Published November 1, 2007

As unionization in the construction industry continues to decline, prevailing wage laws are becoming even more controversial.

Only 13.1 percent of U.S. construction workers were union members in 2006, representing a decline of 14.5 percent since 1983, the earliest year for which comparable figures are available. Yet in most places the wages paid on government projects are the union wage.

Prevailing wage laws require government bodies to set the wages to be paid on public works construction. Thirty-three states currently have such laws. Nine states have repealed them since 1979.

The best known prevailing wage law is the federal Davis-Bacon Act, passed in 1931. The reach of the Davis-Bacon Act has since been expanded to include at least 60 other programs, many of which do not involve the use of federal funds.

That expansion and the unnecessarily high costs it creates are beginning to wear thin with the public.

Costs Climb

In Andover, Massachusetts, for example, the Andover Youth Foundation is building a youth activities center, but because it is being built on public land the state’s Executive Office of Labor and Workforce Development insists the prevailing wage law applies to the construction.

That would increase construction costs by an estimated $1.4 million, or 25 percent. The decision has generated considerable public awareness of the impact the law is having on local public works construction costs.

The increase in labor costs attributable to prevailing wage laws nationally is in the neighborhood of 25 percent, according to studies over the years, including one by the Government Accounting Office and another by the Grace Commission in the 1980s.

That premium can make a significant difference in total costs depending on whether the project is new construction or remodeling. On average, the labor cost component of new construction is about 30 percent. On repair and renovation it is often as high as 70 percent.

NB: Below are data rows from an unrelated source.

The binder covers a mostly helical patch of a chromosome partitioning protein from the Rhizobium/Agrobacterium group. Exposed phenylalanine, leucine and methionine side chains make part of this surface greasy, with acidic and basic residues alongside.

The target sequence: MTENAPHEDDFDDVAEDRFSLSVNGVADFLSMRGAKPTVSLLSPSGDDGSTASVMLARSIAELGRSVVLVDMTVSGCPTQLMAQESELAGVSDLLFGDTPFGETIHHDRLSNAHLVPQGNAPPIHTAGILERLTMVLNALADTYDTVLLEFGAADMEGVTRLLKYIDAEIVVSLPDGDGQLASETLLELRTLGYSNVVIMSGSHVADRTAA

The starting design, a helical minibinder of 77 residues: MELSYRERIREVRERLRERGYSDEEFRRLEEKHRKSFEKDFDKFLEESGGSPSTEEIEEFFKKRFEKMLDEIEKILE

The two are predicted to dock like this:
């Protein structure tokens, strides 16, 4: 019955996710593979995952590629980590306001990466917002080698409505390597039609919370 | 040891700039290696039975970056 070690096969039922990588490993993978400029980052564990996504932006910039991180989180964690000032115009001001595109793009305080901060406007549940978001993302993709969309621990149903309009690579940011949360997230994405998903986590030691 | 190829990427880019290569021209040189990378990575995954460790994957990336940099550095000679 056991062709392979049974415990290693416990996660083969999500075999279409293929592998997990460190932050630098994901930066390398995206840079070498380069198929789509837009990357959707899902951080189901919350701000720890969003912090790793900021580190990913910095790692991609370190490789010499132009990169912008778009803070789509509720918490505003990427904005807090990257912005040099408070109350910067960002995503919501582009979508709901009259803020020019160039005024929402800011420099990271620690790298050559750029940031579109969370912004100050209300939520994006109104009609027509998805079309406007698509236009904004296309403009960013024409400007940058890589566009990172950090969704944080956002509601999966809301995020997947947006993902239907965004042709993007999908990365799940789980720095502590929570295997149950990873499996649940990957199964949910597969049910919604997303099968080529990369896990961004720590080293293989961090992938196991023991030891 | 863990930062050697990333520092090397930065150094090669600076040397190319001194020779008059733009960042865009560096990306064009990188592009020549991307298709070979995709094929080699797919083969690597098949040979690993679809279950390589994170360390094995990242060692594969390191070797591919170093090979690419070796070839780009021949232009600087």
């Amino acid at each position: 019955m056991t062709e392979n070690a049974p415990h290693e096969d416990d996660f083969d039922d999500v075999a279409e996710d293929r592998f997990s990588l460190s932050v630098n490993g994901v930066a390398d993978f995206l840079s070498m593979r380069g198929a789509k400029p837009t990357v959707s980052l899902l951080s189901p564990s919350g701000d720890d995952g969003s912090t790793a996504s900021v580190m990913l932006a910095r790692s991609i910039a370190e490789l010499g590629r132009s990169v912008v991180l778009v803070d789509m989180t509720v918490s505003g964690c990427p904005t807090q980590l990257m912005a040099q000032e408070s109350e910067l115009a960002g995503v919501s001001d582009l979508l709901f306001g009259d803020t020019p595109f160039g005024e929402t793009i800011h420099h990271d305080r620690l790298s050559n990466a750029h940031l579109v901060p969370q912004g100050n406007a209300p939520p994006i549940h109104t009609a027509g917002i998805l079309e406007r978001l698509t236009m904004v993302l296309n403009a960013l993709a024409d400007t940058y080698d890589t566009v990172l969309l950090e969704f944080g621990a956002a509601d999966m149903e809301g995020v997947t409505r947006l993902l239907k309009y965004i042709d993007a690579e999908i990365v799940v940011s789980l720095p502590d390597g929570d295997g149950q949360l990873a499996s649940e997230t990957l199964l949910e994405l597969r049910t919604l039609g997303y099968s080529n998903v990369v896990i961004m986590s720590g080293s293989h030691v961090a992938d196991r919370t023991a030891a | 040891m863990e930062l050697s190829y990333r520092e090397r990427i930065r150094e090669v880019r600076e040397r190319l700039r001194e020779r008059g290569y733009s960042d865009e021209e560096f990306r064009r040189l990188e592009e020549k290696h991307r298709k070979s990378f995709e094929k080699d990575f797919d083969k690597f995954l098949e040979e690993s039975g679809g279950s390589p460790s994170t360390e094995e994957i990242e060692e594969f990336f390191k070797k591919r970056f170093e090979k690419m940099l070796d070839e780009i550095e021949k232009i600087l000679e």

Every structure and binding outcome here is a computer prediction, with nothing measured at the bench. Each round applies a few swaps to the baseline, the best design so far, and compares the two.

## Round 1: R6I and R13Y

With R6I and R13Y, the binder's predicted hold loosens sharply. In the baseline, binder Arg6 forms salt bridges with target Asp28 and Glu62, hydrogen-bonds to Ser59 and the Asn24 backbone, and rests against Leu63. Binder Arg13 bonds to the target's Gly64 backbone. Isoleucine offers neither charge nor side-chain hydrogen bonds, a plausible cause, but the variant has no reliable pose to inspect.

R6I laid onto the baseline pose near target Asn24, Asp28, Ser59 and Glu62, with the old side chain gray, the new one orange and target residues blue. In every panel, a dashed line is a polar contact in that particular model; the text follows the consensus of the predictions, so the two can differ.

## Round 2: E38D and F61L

Bureaucrats Have Discretion

There are several elements to the prevailing wage issue. The central one is how the prevailing wage is to be determined. Critics of prevailing wage laws contend the process for determining prevailing wages is skewed toward union wages.

Almost all prevailing wage laws leave the method of determining the prevailing wage up to an administrative agency. The Davis-Bacon Act, for example, says the number is to be set by the Secretary of Labor but does not specify how it is to be determined.

Union Wages Dominate

The typical process is to use voluntary wage surveys, but the results are often skewed. Because prevailing wage laws protect union contractors from competition, unions have a strong reason to participate in the survey. At the same time, because many nonunion contractors won’t bid on prevailing wage jobs and don’t see any point in the paperwork, they have little or no motivation to participate.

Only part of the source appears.